WHAT YOU HAVE TO DO: Please print the entries below exactly, from the line with "L16Q overlaid on" through the line with "For trial 2, S9A/Q17H/L46M, the", including both of those lines and leaving out all others.

[Data excerpts]
=== Section Start ===
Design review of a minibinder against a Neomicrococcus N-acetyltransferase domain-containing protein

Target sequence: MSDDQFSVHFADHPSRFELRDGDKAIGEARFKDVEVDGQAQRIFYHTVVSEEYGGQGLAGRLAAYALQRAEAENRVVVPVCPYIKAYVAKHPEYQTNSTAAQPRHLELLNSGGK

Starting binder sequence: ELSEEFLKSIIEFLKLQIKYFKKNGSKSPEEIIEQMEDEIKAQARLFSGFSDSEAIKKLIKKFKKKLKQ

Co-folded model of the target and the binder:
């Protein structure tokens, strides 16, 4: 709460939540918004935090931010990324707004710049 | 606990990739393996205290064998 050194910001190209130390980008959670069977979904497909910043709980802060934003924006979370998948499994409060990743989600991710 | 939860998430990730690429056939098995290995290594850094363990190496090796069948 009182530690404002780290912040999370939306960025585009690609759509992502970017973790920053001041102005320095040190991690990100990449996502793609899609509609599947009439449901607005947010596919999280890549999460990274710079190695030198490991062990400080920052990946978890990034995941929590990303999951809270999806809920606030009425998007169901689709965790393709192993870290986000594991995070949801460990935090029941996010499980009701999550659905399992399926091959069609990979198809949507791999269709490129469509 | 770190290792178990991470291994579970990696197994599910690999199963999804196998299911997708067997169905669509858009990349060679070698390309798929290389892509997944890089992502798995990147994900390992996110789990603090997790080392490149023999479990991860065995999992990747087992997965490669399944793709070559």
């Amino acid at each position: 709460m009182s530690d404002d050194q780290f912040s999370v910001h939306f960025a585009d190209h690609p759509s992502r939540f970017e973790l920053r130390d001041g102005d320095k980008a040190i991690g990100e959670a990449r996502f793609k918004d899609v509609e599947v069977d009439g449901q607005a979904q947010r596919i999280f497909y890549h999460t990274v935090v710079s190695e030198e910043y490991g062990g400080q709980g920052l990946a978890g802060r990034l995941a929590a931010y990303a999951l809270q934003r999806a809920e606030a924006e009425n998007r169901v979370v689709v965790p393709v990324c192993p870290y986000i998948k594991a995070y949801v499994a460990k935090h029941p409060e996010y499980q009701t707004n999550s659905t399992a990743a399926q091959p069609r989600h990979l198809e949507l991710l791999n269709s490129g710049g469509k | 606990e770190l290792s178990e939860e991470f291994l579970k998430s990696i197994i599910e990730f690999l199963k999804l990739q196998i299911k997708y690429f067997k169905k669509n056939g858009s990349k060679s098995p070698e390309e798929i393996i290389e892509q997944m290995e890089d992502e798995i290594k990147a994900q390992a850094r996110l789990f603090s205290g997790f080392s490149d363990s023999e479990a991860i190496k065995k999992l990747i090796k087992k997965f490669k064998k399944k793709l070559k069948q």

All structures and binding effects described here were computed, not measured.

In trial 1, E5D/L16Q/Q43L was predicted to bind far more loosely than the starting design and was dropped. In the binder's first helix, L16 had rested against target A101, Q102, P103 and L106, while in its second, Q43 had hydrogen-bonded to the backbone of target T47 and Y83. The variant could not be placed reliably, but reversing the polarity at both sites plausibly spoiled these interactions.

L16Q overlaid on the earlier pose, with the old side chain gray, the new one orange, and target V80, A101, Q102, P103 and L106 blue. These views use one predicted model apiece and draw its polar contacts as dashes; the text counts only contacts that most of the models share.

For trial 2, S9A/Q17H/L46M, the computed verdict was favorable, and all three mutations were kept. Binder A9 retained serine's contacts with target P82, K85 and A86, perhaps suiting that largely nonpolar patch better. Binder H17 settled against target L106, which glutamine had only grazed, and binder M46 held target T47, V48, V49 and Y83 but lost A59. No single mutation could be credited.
=== Section End ===
=== Section Start ===
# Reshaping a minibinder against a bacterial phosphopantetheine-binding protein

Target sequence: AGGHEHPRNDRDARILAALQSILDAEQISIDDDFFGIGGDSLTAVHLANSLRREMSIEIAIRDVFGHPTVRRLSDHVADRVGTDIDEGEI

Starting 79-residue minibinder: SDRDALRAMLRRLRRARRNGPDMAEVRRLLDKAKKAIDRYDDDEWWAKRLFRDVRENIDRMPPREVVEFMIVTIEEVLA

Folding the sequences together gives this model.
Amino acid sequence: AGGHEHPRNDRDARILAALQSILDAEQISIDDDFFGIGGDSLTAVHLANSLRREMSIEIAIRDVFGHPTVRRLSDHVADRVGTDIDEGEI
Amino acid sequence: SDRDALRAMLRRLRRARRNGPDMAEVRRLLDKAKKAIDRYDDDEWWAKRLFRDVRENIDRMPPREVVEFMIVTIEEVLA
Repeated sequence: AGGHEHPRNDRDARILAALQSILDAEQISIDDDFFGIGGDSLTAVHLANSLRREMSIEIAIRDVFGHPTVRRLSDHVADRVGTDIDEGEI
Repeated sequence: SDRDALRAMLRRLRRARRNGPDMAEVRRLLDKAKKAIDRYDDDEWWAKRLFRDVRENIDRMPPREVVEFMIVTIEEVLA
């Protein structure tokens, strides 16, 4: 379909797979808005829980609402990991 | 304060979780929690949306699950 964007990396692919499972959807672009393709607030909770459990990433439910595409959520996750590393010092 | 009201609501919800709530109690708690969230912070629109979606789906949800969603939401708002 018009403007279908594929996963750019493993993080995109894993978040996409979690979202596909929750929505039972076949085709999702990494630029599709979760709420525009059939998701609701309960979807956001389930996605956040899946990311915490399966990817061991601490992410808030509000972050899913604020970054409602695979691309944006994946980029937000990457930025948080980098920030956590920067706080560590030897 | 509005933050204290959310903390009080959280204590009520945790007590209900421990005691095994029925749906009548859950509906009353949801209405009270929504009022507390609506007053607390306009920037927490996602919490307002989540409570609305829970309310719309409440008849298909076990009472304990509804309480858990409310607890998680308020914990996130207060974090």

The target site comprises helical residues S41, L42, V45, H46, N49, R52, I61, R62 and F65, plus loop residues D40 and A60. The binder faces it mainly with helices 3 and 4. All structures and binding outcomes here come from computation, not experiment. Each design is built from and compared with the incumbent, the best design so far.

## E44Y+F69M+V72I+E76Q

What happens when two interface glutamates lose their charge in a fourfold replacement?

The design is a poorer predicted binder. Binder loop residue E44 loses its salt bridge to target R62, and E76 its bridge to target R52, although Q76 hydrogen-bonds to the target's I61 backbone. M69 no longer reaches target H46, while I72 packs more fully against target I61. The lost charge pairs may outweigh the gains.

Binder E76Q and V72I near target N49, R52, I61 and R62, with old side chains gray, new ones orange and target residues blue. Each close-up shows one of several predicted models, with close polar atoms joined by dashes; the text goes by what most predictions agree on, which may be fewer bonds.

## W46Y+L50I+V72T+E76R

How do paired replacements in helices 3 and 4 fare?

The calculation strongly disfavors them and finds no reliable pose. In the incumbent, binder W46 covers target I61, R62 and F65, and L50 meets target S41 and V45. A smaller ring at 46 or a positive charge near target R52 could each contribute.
=== Section End ===
TASK ANSWER:
L16Q overlaid on the earlier pose, with the old side chain gray, the new one orange, and target V80, A101, Q102, P103 and L106 blue. These views use one predicted model apiece and draw its polar contacts as dashes; the text counts only contacts that most of the models share.

For trial 2, S9A/Q17H/L46M, the computed verdict was favorable, and all three mutations were kept. Binder A9 retained serine's contacts with target P82, K85 and A86, perhaps suiting that largely nonpolar patch better. Binder H17 settled against target L106, which glutamine had only grazed, and binder M46 held target T47, V48, V49 and Y83 but lost A59. No single mutation could be credited.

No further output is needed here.